** Opening Data records block **
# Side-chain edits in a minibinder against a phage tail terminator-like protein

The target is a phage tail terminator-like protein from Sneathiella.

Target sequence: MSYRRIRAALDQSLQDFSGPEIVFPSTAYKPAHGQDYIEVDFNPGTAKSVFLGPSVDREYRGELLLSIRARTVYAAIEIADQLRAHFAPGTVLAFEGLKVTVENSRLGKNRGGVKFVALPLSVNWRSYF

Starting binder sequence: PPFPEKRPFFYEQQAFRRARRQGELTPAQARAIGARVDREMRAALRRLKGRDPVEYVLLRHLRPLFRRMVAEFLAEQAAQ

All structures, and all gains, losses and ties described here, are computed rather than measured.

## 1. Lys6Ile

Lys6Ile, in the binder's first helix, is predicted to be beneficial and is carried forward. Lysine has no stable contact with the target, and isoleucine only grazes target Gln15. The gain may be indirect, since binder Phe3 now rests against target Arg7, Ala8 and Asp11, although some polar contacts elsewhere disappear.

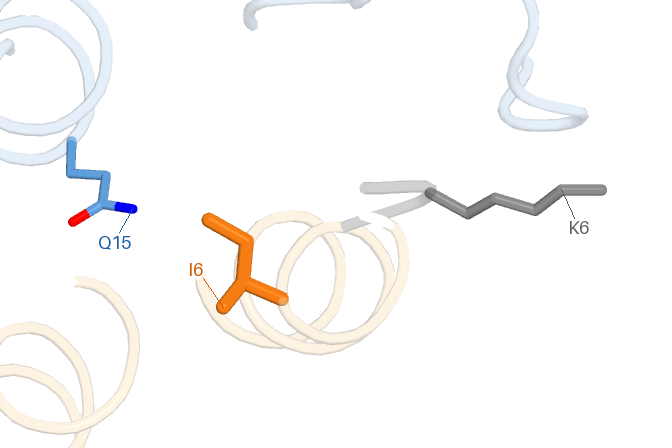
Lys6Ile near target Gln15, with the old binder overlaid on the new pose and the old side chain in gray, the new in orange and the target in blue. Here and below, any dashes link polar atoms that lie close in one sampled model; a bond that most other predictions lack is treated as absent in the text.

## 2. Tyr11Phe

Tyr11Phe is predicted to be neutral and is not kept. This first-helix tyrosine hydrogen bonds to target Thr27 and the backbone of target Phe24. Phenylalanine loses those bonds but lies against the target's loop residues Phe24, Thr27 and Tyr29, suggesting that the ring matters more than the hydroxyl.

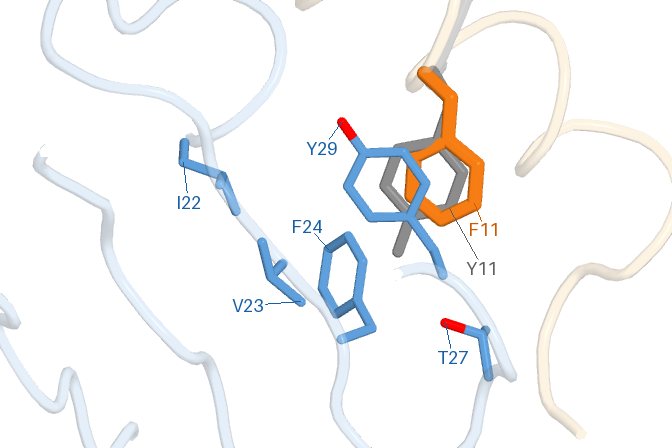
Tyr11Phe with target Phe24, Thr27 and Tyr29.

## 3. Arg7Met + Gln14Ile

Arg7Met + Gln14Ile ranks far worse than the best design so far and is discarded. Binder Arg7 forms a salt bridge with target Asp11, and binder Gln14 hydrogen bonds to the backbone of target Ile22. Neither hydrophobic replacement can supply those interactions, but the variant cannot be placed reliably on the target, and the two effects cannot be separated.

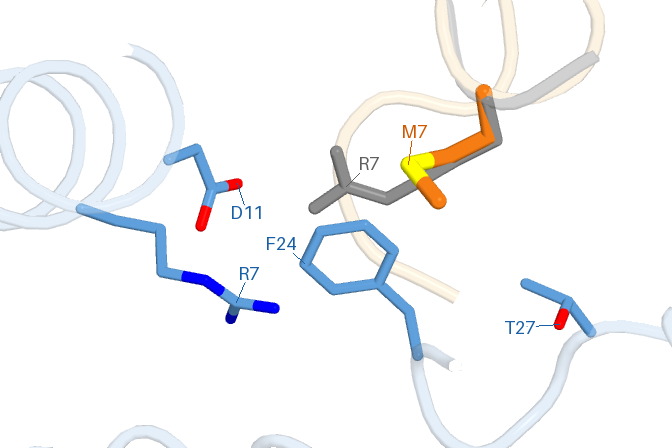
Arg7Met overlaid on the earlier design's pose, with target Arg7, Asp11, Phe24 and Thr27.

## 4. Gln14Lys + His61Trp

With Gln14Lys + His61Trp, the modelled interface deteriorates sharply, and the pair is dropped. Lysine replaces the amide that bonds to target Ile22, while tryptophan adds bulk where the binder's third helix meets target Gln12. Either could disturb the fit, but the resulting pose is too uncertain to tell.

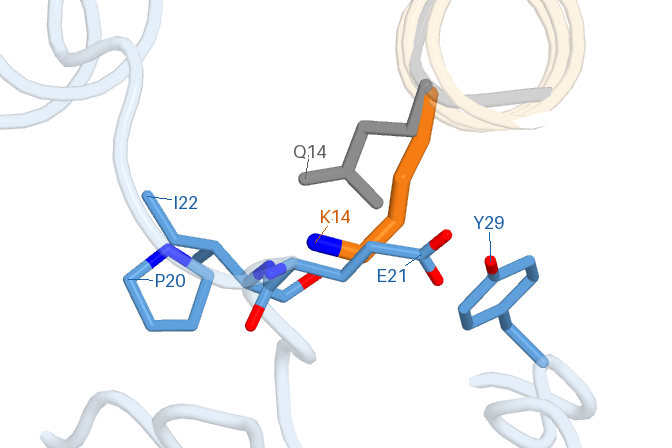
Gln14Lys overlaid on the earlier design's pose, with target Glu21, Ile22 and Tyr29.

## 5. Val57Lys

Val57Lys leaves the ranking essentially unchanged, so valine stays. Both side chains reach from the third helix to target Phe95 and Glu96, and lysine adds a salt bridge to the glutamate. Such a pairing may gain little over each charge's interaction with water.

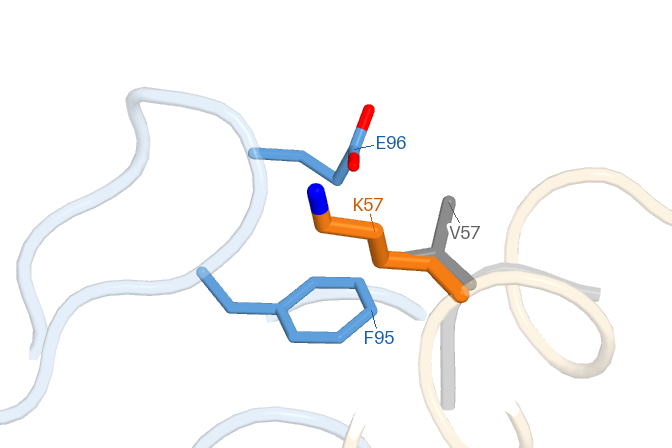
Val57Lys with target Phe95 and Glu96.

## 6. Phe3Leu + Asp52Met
** Closing Data records block **
What is required:
If a line of the data above contains "earlier", copy it out.

Solution for this task:
Arg7Met overlaid on the earlier design's pose, with target Arg7, Asp11, Phe24 and Thr27.
Gln14Lys overlaid on the earlier design's pose, with target Glu21, Ile22 and Tyr29.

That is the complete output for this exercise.